[Items from a dataset]

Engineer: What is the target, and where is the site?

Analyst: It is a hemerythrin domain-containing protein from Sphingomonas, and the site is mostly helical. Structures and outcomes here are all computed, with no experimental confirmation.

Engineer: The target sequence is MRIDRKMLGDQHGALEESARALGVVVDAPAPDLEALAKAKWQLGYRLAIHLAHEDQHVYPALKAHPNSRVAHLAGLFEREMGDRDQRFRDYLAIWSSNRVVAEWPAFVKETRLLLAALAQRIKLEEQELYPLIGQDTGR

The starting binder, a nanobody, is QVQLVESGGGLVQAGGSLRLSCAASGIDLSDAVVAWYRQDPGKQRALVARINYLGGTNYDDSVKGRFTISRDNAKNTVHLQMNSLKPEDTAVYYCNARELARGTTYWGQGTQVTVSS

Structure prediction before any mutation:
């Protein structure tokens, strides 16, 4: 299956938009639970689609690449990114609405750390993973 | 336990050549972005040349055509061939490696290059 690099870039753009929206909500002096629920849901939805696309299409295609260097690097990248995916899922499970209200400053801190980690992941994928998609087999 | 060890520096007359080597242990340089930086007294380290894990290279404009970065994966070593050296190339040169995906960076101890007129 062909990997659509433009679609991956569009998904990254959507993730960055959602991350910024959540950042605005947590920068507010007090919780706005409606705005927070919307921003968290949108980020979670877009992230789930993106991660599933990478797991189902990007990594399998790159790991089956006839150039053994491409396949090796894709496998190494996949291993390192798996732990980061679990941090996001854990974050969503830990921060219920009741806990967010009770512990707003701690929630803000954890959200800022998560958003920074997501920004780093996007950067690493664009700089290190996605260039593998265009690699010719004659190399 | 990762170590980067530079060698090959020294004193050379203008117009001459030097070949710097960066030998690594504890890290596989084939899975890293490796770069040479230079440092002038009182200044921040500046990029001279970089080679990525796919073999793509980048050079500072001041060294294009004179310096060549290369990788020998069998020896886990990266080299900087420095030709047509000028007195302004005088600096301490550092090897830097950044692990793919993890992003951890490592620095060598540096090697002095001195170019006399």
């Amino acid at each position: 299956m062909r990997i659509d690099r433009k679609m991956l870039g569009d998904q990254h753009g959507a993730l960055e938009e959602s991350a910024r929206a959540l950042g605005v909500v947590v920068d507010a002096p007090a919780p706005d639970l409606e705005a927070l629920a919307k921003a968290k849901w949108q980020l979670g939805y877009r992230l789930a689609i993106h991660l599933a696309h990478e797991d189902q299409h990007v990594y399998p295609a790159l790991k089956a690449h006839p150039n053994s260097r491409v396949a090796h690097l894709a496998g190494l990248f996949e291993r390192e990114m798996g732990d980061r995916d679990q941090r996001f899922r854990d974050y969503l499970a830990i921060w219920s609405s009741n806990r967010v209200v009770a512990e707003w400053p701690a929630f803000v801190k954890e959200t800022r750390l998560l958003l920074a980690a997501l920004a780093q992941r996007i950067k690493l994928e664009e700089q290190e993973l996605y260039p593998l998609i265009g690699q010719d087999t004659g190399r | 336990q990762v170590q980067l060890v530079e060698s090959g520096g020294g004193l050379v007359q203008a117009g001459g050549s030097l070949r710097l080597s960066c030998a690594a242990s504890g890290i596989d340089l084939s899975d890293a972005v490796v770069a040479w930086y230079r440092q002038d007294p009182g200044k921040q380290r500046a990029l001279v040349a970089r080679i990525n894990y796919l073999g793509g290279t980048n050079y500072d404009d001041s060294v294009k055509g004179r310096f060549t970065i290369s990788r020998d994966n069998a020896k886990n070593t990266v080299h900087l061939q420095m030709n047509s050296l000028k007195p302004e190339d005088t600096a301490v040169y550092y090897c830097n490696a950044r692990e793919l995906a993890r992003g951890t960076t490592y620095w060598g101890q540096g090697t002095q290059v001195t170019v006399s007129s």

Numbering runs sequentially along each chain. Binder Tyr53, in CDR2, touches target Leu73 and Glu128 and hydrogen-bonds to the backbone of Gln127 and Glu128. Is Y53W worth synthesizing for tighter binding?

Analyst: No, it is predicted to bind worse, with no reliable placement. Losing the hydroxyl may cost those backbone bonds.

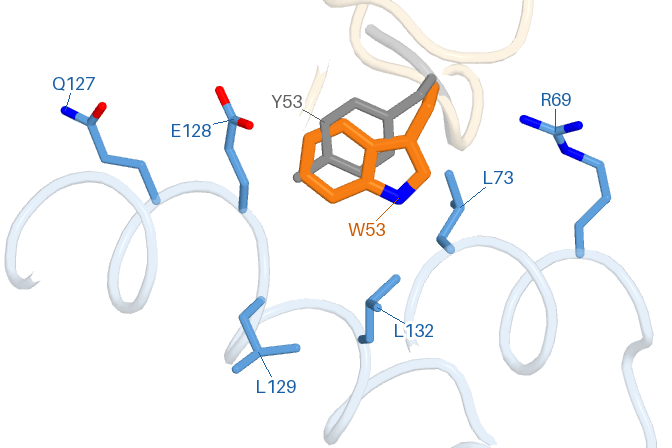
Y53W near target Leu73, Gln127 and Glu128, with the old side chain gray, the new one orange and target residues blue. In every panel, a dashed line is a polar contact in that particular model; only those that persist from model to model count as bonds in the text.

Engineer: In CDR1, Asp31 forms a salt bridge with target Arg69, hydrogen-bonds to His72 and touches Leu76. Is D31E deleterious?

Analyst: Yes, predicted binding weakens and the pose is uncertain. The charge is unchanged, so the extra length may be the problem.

[Exercise directions]
Your reply should hold every line above exactly as written and none of the pictures.

[Written response]
Engineer: What is the target, and where is the site?

Analyst: It is a hemerythrin domain-containing protein from Sphingomonas, and the site is mostly helical. Structures and outcomes here are all computed, with no experimental confirmation.

Engineer: The target sequence is MRIDRKMLGDQHGALEESARALGVVVDAPAPDLEALAKAKWQLGYRLAIHLAHEDQHVYPALKAHPNSRVAHLAGLFEREMGDRDQRFRDYLAIWSSNRVVAEWPAFVKETRLLLAALAQRIKLEEQELYPLIGQDTGR

The starting binder, a nanobody, is QVQLVESGGGLVQAGGSLRLSCAASGIDLSDAVVAWYRQDPGKQRALVARINYLGGTNYDDSVKGRFTISRDNAKNTVHLQMNSLKPEDTAVYYCNARELARGTTYWGQGTQVTVSS

Structure prediction before any mutation:
């Protein structure tokens, strides 16, 4: 299956938009639970689609690449990114609405750390993973 | 336990050549972005040349055509061939490696290059 690099870039753009929206909500002096629920849901939805696309299409295609260097690097990248995916899922499970209200400053801190980690992941994928998609087999 | 060890520096007359080597242990340089930086007294380290894990290279404009970065994966070593050296190339040169995906960076101890007129 062909990997659509433009679609991956569009998904990254959507993730960055959602991350910024959540950042605005947590920068507010007090919780706005409606705005927070919307921003968290949108980020979670877009992230789930993106991660599933990478797991189902990007990594399998790159790991089956006839150039053994491409396949090796894709496998190494996949291993390192798996732990980061679990941090996001854990974050969503830990921060219920009741806990967010009770512990707003701690929630803000954890959200800022998560958003920074997501920004780093996007950067690493664009700089290190996605260039593998265009690699010719004659190399 | 990762170590980067530079060698090959020294004193050379203008117009001459030097070949710097960066030998690594504890890290596989084939899975890293490796770069040479230079440092002038009182200044921040500046990029001279970089080679990525796919073999793509980048050079500072001041060294294009004179310096060549290369990788020998069998020896886990990266080299900087420095030709047509000028007195302004005088600096301490550092090897830097950044692990793919993890992003951890490592620095060598540096090697002095001195170019006399």
């Amino acid at each position: 299956m062909r990997i659509d690099r433009k679609m991956l870039g569009d998904q990254h753009g959507a993730l960055e938009e959602s991350a910024r929206a959540l950042g605005v909500v947590v920068d507010a002096p007090a919780p706005d639970l409606e705005a927070l629920a919307k921003a968290k849901w949108q980020l979670g939805y877009r992230l789930a689609i993106h991660l599933a696309h990478e797991d189902q299409h990007v990594y399998p295609a790159l790991k089956a690449h006839p150039n053994s260097r491409v396949a090796h690097l894709a496998g190494l990248f996949e291993r390192e990114m798996g732990d980061r995916d679990q941090r996001f899922r854990d974050y969503l499970a830990i921060w219920s609405s009741n806990r967010v209200v009770a512990e707003w400053p701690a929630f803000v801190k954890e959200t800022r750390l998560l958003l920074a980690a997501l920004a780093q992941r996007i950067k690493l994928e664009e700089q290190e993973l996605y260039p593998l998609i265009g690699q010719d087999t004659g190399r | 336990q990762v170590q980067l060890v530079e060698s090959g520096g020294g004193l050379v007359q203008a117009g001459g050549s030097l070949r710097l080597s960066c030998a690594a242990s504890g890290i596989d340089l084939s899975d890293a972005v490796v770069a040479w930086y230079r440092q002038d007294p009182g200044k921040q380290r500046a990029l001279v040349a970089r080679i990525n894990y796919l073999g793509g290279t980048n050079y500072d404009d001041s060294v294009k055509g004179r310096f060549t970065i290369s990788r020998d994966n069998a020896k886990n070593t990266v080299h900087l061939q420095m030709n047509s050296l000028k007195p302004e190339d005088t600096a301490v040169y550092y090897c830097n490696a950044r692990e793919l995906a993890r992003g951890t960076t490592y620095w060598g101890q540096g090697t002095q290059v001195t170019v006399s007129s």

Numbering runs sequentially along each chain. Binder Tyr53, in CDR2, touches target Leu73 and Glu128 and hydrogen-bonds to the backbone of Gln127 and Glu128. Is Y53W worth synthesizing for tighter binding?

Analyst: No, it is predicted to bind worse, with no reliable placement. Losing the hydroxyl may cost those backbone bonds.

Y53W near target Leu73, Gln127 and Glu128, with the old side chain gray, the new one orange and target residues blue. In every panel, a dashed line is a polar contact in that particular model; only those that persist from model to model count as bonds in the text.

Engineer: In CDR1, Asp31 forms a salt bridge with target Arg69, hydrogen-bonds to His72 and touches Leu76. Is D31E deleterious?

Analyst: Yes, predicted binding weakens and the pose is uncertain. The charge is unchanged, so the extra length may be the problem.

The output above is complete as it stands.